With every other unbelievable thing that they had seen, why would they have thought it would have stopped there.
“They are all coming back to life,” Kevin whispered. “All the people that those things killed, are all coming back to life. If shit couldn’t get any fucking worse.”
A loud crash came from the office area.
Kevin and Lisa turned to look in the direction of the office.
The desk in the office had just rolled over and hit the one still standing glass panel that had made up the front of the office building.
A blood-soaked man, with the side of his face missing, crawled out from under the desk.
He stood and began to stagger out of the office, into the parking lot.
“It’s Mike,” Kevin said.
Soon more bodies began to climb through the broken windows and doors of the motel
“Tell me you have t
he keys to the car in your pocket,” Lisa whispered.
“I do,” Kevin replied, “Let’s get the fuck out of here.”
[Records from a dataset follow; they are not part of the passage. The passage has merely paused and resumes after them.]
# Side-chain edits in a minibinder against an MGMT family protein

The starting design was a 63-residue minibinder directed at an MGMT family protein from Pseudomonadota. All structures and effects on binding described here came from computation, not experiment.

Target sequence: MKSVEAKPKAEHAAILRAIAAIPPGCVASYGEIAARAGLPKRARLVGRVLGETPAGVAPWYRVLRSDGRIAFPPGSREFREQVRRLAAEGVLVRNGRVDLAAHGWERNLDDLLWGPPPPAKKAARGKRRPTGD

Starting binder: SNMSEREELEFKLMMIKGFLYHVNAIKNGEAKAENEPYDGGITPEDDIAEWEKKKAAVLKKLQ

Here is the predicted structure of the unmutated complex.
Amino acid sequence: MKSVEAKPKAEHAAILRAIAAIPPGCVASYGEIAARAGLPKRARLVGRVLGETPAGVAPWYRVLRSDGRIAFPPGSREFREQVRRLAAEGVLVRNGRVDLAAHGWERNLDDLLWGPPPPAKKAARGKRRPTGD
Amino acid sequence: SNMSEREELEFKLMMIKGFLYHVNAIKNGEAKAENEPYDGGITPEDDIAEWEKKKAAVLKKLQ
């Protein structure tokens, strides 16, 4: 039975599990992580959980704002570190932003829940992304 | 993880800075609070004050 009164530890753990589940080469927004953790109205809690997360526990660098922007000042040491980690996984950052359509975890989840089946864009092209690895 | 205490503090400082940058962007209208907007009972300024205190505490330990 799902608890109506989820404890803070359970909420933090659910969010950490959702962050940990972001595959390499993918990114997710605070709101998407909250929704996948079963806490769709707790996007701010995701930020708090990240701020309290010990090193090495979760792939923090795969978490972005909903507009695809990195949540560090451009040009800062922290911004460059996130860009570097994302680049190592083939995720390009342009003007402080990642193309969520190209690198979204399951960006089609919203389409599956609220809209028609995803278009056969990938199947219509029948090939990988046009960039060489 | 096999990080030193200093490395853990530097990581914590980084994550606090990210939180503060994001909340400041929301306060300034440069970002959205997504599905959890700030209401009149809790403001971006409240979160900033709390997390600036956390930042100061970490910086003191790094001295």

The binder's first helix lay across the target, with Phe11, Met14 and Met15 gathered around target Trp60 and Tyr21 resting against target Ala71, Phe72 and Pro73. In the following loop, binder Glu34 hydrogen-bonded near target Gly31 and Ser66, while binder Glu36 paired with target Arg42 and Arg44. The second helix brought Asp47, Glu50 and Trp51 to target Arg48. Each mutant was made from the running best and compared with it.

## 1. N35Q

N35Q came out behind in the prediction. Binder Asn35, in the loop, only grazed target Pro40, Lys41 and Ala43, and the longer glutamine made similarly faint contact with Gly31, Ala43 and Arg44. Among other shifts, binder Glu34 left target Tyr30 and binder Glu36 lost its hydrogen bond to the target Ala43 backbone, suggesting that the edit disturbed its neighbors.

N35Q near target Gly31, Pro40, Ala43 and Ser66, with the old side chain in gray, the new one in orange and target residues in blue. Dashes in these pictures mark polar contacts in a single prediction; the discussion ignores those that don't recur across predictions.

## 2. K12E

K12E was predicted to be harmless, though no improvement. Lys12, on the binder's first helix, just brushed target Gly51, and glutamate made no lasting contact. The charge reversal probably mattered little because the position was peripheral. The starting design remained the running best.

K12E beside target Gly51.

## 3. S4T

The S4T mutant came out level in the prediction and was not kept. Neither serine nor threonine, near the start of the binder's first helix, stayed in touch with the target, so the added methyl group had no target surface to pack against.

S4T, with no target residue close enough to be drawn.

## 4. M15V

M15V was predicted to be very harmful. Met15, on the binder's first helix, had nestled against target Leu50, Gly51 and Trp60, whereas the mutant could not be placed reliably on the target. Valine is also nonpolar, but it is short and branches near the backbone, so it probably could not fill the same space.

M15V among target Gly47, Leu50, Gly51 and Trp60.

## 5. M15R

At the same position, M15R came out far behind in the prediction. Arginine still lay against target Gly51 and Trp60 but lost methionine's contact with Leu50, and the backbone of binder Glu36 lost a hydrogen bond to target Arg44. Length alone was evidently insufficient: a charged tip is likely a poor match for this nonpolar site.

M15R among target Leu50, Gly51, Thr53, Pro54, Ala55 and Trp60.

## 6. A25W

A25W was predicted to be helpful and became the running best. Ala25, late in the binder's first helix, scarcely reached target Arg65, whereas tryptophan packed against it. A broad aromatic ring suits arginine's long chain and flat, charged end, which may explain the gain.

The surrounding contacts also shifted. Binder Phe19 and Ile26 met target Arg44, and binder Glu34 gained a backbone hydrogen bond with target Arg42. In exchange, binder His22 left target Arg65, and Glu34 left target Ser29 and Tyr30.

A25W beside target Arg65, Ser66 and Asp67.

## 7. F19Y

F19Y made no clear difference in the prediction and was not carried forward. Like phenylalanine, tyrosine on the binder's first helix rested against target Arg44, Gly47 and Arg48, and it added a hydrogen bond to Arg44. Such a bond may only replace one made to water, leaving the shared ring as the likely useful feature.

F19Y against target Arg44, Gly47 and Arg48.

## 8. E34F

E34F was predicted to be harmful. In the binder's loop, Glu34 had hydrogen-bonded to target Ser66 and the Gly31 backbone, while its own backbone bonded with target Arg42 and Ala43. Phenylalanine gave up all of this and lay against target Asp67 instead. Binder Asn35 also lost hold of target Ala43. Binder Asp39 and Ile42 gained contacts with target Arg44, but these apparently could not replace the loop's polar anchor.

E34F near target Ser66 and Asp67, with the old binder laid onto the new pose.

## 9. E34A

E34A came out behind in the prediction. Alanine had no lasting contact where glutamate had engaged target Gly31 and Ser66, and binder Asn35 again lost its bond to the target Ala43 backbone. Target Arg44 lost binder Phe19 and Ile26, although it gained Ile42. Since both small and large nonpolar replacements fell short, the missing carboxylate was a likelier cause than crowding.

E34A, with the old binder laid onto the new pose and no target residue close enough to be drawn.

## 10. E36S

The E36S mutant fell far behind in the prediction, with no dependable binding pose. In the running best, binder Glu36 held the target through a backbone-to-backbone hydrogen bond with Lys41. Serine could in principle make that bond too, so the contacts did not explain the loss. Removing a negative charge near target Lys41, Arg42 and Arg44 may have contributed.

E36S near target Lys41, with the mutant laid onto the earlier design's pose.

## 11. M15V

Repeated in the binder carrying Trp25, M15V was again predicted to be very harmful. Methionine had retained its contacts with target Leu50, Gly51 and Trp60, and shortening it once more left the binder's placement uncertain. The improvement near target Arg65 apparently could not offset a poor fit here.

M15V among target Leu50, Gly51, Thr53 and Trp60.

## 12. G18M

Lisa ran to the car and jumped into the passenger’s seat, not waiting for Kevin to open the door for her.
Kevin hopped into the driver’s seat, started the car and quickly backed away from in front of unit 10. Unit 10, their favorite place in the world, until today. A place, they both knew that they would probably never come back to again.
Kevin threw the car into drive and shot past the bus and out onto the road.
Chapter 13
September, One Year ago
Kevin and Lisa both breathed a sigh of relief when they thought they were safely away from the motel.
“They seem to be coming this way,” Lisa finally said.
“Yeah, I hope we can get home and warn everyone before they make it to Bolivar,” Kevin replied.
“I hope they believe us,” Lisa said, “If someone would have showed up when we were at your place eating the other day, would you have believed them?”
“Hell no,” Kevin replied. “I would have thought they were high on something. I think my dad will believe me though. I doubt he will buy the story about the zombies, but he will at least believe we saw something serious enough that he will get ready to defend himself. I’m sure he will think the government is trying to take over Bolivar. He blames everything on the government.”
Lisa smiled, “Not my dad. He will look at his watch, ask me where the hell I’ve been and then he will want to know why you kept his daughter out all night. What he will suspect will be way off base, at least it will be this time.”
“You don’t think he will buy the story that I was trying to protect you from flesh eating zombies?” Kevin grinned. “I have the blood all over me to prove it.”